Indian politics is a seemingly complicated affair. Indian elections have mostly been fought and won on regional and local issues, with votes along caste and clan-based lines.
Since the 1990s, when the virtual single-party rule of the Congress Party came to an end, the key to power in New Delhi has been held by more than two dozen small regional parties.
In this election cycle, all that has changed. For the first time in Indian history, voters have been presented with two distinct choices. This time, hundreds of millions of voters across India have found real reasons to cast their ballots.
The last ten years of the Congress Party's rule have been marred by corruption scandals, slowed growth, declining foreign investment, lawlessness, rising inflation and foreign-policy missteps. Almost all opinion polls seem to show widespread dissatisfaction with the government.
After a decade, the Congress Party cannot sell itself as a credible agent of change to discontented voters. The Congress Party had hoped to win these parliamentary elections on the strength of its welfare programs, but even the politics of freebies failed to avert a jarring defeat in state-level elections, held in December 2013.

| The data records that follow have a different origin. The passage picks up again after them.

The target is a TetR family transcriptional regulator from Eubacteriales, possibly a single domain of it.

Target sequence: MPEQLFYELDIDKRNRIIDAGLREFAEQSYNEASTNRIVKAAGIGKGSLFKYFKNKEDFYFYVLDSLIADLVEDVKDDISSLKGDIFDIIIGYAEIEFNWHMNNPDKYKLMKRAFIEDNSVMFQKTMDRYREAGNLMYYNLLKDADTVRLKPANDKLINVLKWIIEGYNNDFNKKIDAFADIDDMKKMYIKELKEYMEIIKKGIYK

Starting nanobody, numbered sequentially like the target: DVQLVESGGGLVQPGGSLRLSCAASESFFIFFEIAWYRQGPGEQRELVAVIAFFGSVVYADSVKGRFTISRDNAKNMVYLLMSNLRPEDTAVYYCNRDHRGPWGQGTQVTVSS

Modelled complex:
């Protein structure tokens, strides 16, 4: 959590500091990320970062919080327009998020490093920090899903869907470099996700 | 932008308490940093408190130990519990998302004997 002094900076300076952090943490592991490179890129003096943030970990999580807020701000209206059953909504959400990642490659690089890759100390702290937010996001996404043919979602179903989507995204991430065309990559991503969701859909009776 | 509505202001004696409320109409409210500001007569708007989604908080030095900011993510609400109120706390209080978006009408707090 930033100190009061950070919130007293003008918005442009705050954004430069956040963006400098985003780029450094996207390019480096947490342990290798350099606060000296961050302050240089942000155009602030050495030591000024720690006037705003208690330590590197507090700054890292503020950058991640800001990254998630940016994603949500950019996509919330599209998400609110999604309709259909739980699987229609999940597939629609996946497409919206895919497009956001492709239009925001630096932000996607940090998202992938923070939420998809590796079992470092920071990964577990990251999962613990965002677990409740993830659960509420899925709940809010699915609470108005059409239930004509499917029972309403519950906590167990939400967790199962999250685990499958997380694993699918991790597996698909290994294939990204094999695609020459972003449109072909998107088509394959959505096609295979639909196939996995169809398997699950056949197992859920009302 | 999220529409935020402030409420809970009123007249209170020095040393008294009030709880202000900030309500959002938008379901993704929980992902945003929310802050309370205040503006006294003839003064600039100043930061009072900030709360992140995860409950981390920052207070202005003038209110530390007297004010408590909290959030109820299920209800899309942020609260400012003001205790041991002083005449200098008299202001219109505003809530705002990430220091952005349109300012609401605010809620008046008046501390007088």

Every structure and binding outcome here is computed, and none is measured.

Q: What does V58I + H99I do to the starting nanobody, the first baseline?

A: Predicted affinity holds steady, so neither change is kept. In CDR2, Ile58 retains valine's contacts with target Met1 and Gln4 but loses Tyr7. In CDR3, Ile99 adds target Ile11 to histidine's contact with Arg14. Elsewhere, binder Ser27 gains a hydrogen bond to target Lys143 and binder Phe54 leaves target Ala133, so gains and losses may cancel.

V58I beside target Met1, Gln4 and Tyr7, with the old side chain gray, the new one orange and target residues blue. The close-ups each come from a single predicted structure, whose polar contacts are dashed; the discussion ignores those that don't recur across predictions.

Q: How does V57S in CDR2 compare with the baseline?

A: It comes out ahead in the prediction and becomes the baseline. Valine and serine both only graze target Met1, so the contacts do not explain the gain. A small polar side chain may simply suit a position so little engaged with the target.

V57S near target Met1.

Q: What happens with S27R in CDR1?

Sensing the general mood, the Congress Party is not even trying to run the campaign on its record of governance. Rather, it is putting its faith in Rahul Gandhi (age 43), the fourth generation heir-apparent of the Nehru-Gandhi Dynasty. He is pitted against Narendra Modi (age 63), the rival Hindu nationalist Bharatiya Janata Party [BJP] candidate.
Narendra Modi has an impressive track record. He has run the western Indian state of Gujarat, but in the power circles of New Delhi, is considered an outsider. Modi has, however, run a successful grass-roots campaign -- upsetting existing political equations.

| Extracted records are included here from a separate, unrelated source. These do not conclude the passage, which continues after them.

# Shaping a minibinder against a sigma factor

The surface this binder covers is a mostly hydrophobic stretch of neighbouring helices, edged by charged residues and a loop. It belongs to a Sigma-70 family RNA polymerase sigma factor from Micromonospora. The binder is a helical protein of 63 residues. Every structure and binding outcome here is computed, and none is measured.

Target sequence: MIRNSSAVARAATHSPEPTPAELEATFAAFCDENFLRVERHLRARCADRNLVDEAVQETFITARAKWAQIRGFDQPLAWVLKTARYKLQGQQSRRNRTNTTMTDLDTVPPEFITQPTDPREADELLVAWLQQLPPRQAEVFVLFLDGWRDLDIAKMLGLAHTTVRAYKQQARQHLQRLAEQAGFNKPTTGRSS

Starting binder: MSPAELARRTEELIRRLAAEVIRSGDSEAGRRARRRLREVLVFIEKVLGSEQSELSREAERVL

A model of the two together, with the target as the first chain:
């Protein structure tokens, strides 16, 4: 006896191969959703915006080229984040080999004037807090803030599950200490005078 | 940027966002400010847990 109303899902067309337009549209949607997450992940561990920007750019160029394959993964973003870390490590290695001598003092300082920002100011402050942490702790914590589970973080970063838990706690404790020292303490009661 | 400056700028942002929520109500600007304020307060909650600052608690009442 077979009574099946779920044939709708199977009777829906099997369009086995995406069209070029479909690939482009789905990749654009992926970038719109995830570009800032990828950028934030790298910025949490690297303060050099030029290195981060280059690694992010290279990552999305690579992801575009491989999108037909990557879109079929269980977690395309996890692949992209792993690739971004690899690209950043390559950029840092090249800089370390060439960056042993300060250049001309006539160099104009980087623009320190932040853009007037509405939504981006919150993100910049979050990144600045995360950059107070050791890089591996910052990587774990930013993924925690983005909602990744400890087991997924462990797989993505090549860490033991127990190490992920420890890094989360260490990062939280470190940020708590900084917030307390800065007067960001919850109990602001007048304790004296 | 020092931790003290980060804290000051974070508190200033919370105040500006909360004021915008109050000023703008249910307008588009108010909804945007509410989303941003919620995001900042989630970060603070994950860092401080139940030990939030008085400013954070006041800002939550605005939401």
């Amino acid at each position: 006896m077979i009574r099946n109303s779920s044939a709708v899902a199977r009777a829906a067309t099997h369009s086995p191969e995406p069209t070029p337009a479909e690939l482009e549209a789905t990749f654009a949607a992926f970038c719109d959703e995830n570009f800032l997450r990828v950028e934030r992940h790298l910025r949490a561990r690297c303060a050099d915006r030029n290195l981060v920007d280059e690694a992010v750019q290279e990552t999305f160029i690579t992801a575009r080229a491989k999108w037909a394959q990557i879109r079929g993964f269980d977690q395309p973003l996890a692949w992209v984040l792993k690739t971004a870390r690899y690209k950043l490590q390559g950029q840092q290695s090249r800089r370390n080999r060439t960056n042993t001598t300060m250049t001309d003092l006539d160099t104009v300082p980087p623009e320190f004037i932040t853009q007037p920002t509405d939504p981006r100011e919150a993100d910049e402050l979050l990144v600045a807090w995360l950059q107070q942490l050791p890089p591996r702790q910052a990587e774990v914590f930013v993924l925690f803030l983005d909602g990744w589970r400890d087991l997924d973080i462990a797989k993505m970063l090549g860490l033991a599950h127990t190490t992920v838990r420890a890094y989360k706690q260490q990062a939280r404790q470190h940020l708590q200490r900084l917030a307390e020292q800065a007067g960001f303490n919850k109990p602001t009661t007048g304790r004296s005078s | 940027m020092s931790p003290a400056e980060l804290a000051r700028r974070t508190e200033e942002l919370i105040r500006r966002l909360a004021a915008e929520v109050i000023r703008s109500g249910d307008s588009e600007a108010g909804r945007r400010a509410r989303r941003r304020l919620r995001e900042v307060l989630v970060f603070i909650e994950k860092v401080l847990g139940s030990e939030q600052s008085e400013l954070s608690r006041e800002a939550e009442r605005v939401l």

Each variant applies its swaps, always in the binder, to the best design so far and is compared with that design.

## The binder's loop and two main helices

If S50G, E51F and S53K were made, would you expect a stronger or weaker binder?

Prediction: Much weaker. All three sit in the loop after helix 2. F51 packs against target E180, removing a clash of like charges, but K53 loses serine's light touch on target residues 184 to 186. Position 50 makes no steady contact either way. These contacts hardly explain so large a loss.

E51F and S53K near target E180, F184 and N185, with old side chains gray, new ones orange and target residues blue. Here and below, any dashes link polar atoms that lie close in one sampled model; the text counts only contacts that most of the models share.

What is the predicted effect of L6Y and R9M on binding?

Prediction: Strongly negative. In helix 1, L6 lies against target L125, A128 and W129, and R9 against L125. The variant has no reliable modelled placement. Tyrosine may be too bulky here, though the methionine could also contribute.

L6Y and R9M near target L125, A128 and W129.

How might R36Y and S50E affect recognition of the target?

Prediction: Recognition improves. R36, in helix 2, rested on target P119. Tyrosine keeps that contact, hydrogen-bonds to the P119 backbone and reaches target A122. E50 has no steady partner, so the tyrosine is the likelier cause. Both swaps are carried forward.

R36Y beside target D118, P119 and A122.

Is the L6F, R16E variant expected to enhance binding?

Modi, however, has an "Achilles heel." He is unacceptable to Indian Muslims, who constitute over 15% of the electorate. His opponents charge him with complicity in a 2002 Hindu-Muslim riot in Gujarat. The charges have never been proven in the courts, including the Supreme Court of India, but Indian Muslims hold him accountable, nonetheless.
The strategy of Rahul Gandhi's Congress Party has been to go after India's Muslim voting bloc, and has presented itself as the only political force capable of stopping Modi from coming to power. It mainly hopes to form the next government first by getting the Muslim votes, then cobbling together an alliance with smaller regional and caste-based parties.

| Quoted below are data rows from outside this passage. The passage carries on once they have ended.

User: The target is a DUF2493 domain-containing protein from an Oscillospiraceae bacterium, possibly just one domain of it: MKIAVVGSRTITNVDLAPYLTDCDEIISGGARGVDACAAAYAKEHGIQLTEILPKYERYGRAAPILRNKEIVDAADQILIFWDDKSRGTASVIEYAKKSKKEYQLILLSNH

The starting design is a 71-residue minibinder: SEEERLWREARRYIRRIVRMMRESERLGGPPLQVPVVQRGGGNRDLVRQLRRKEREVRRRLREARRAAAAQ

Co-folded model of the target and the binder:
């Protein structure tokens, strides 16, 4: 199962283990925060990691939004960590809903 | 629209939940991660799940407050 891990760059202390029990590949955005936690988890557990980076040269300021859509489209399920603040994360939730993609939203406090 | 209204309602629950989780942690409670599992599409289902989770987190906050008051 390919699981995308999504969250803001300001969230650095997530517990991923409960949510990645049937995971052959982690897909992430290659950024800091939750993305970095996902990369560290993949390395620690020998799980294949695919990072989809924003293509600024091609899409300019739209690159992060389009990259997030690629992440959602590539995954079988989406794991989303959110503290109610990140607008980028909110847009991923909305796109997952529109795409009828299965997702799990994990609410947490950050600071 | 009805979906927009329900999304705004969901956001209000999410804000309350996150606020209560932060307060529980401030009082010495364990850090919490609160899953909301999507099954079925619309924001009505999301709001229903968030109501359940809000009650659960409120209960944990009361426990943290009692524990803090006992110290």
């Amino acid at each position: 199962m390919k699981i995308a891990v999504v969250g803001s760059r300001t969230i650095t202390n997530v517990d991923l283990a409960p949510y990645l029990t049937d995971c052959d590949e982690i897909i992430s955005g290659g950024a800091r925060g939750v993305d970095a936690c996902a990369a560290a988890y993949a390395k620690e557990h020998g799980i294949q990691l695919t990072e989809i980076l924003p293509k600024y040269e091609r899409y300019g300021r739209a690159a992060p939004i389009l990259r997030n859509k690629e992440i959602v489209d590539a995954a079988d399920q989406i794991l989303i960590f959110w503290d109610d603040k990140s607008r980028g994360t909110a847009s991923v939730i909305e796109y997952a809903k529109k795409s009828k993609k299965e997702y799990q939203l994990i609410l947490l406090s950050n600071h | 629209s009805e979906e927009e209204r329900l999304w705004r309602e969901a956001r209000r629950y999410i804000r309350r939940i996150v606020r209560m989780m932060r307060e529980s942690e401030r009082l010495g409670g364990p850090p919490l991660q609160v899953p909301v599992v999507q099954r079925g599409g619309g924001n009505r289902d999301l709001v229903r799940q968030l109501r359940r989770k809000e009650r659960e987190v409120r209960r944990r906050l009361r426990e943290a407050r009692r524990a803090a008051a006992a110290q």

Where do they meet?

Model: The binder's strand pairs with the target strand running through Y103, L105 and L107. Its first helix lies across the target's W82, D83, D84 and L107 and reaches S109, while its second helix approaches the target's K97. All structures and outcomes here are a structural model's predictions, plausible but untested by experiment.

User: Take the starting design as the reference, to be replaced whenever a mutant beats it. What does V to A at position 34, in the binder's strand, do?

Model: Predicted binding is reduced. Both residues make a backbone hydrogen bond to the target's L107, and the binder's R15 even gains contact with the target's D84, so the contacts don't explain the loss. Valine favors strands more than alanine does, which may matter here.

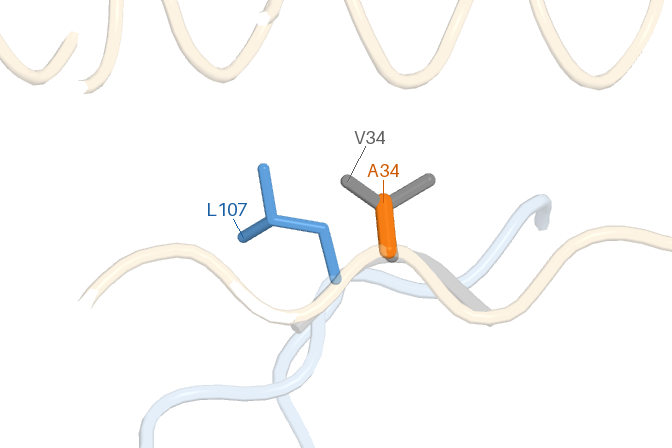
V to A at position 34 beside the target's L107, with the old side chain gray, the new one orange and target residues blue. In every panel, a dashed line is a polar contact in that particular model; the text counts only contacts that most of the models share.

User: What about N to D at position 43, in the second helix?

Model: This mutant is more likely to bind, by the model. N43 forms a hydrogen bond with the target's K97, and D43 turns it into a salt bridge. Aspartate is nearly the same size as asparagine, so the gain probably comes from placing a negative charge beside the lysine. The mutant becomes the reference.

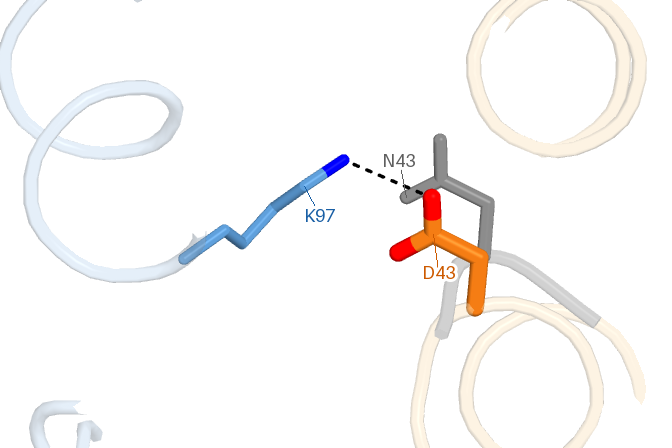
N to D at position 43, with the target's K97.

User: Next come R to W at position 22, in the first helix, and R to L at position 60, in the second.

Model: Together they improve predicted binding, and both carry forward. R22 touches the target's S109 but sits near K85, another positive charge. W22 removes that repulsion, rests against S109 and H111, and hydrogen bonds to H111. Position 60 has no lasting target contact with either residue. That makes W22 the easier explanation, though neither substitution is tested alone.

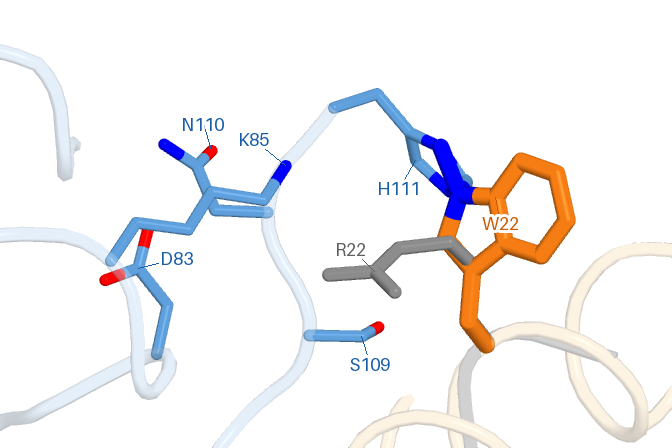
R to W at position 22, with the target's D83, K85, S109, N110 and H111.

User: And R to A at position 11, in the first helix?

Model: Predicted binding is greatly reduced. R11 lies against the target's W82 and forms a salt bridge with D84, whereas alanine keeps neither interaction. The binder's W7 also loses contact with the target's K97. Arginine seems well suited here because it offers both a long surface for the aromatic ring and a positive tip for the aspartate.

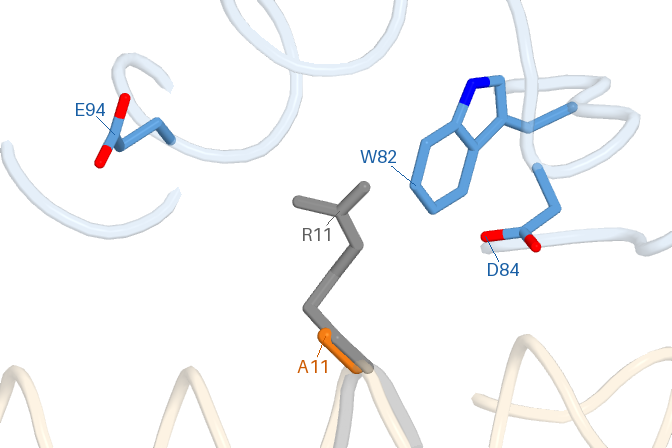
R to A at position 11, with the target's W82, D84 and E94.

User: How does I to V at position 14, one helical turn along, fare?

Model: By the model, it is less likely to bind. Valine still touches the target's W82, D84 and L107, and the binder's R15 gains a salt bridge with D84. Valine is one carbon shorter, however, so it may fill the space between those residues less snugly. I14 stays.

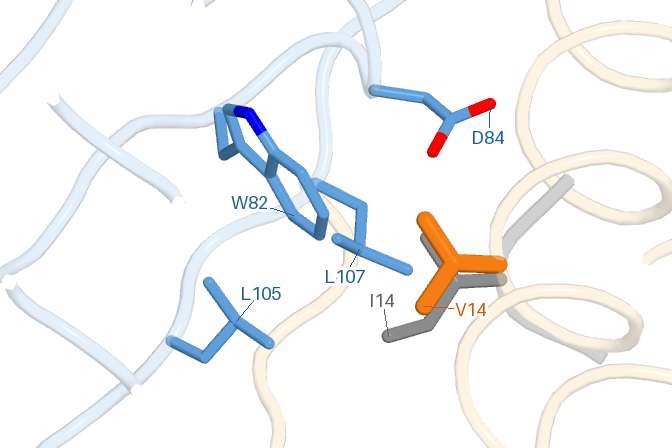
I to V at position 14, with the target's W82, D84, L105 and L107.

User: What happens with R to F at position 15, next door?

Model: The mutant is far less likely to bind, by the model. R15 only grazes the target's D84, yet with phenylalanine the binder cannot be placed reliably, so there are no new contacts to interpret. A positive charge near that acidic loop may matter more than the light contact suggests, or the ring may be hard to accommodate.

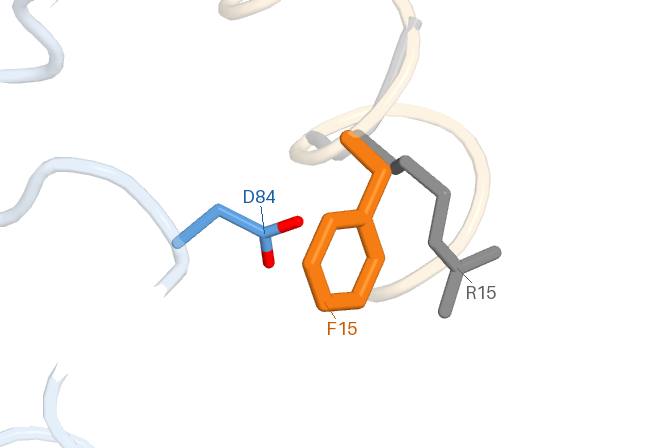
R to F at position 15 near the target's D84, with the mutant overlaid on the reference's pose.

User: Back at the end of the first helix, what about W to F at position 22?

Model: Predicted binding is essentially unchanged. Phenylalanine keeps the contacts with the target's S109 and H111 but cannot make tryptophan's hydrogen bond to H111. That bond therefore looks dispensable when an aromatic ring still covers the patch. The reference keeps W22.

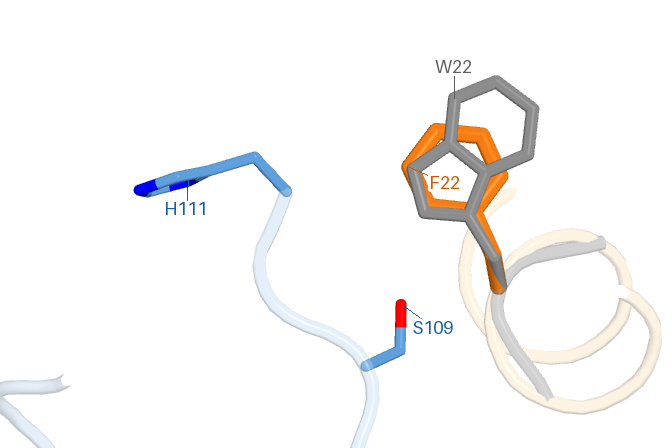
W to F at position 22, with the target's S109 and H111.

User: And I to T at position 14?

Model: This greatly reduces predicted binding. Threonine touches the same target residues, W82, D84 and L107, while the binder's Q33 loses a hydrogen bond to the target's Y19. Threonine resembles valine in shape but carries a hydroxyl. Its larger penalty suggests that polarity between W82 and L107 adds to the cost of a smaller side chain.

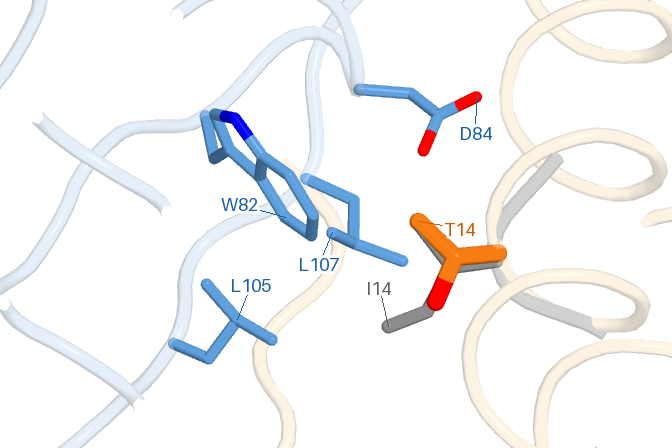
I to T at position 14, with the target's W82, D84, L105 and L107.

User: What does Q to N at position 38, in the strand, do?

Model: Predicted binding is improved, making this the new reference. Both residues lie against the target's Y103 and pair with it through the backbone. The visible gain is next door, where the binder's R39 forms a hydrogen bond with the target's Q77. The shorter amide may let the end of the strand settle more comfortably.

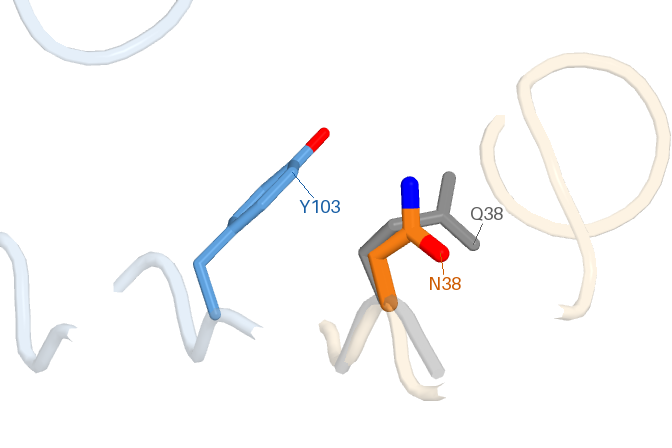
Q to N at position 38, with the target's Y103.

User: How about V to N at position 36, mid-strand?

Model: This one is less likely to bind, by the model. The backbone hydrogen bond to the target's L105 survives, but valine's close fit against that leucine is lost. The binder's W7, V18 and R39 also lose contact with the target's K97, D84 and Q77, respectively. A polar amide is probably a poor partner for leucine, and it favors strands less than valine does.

The most senior Imam of Delhi in his Friday sermon issued a "fatwa" [religious opinion] calling upon faithful Muslims to vote en bloc in favor of the Congress Party.
In the same spirit, the leading London-based news magazine, The Economist, issued a fatwa of its own. In an editorial entitled, "Can anyone stop Narendra Modi?" The Economist called Modi a "divisive man" and accused him of "clinging to the anti-Muslim vote."
Narendra Modi (r) consoles the family of a victim of the terrorist bombing that hit a campaign rally held for him in Patna, India, on Oct. 27, 2013. Six people were killed and 85 injured in the attack, for which police suspect the group Indian Mujahideen is responsible. (Image source: Wikimedia Commons)
The media coverage elsewhere in Europe has been even less flattering. Just this week the leading German daily, Frankfurter Rundschau, called Modi the "Devil."
Why do supposedly liberal media, such as The Economist and the Frankfurter Rundschau smear people with whom they disagree, instead of presenting readers with well-reasoned arguments?
And why do supposedly liberal media support a candidate backed by a religiously extreme, authoritarian movement??
Outside his political party, Modi is largely a political pariah also in India. Shunned by the mainstream media and liberal intelligentsia, Modi has found a new medium to bring home his message: social media. His foot soldiers are disparagingly called the "Internet Hindus" -- young (age 18-25), tech-savvy Indians, who passionately defend their candidate, keep the heat on his rivals and, in "real time," counter every opposing argument with social media content.
Modi's BJP is not averse to the idea of promising freebies to secure votes, but BJP's promise of delivering high economic growth by cutting government regulations and ending "tax terrorism" after a decade-long policy paralysis has found takers in the business community and the middle class.
A series of opinion polls have predicted Modi's victory in these elections, but the final result on May 16th is anyone's guess.
Regardless of the election results, Hindu nationalists have managed to establish themselves as the single largest political force in India.
India's fragmented politics seems to be giving way to two competing camps: the determined Hindu nationalists versus everyone else.
The cobbled-together alliance opposing Modi does not seem have any constructive agenda, only tactical electoral tie-ups to try to keep him out of power.
Regardless of the results, however, for the first time Hindu nationalists have a nationwide appeal.
Vijeta Uniyal is an Indian-born analyst based in Germany.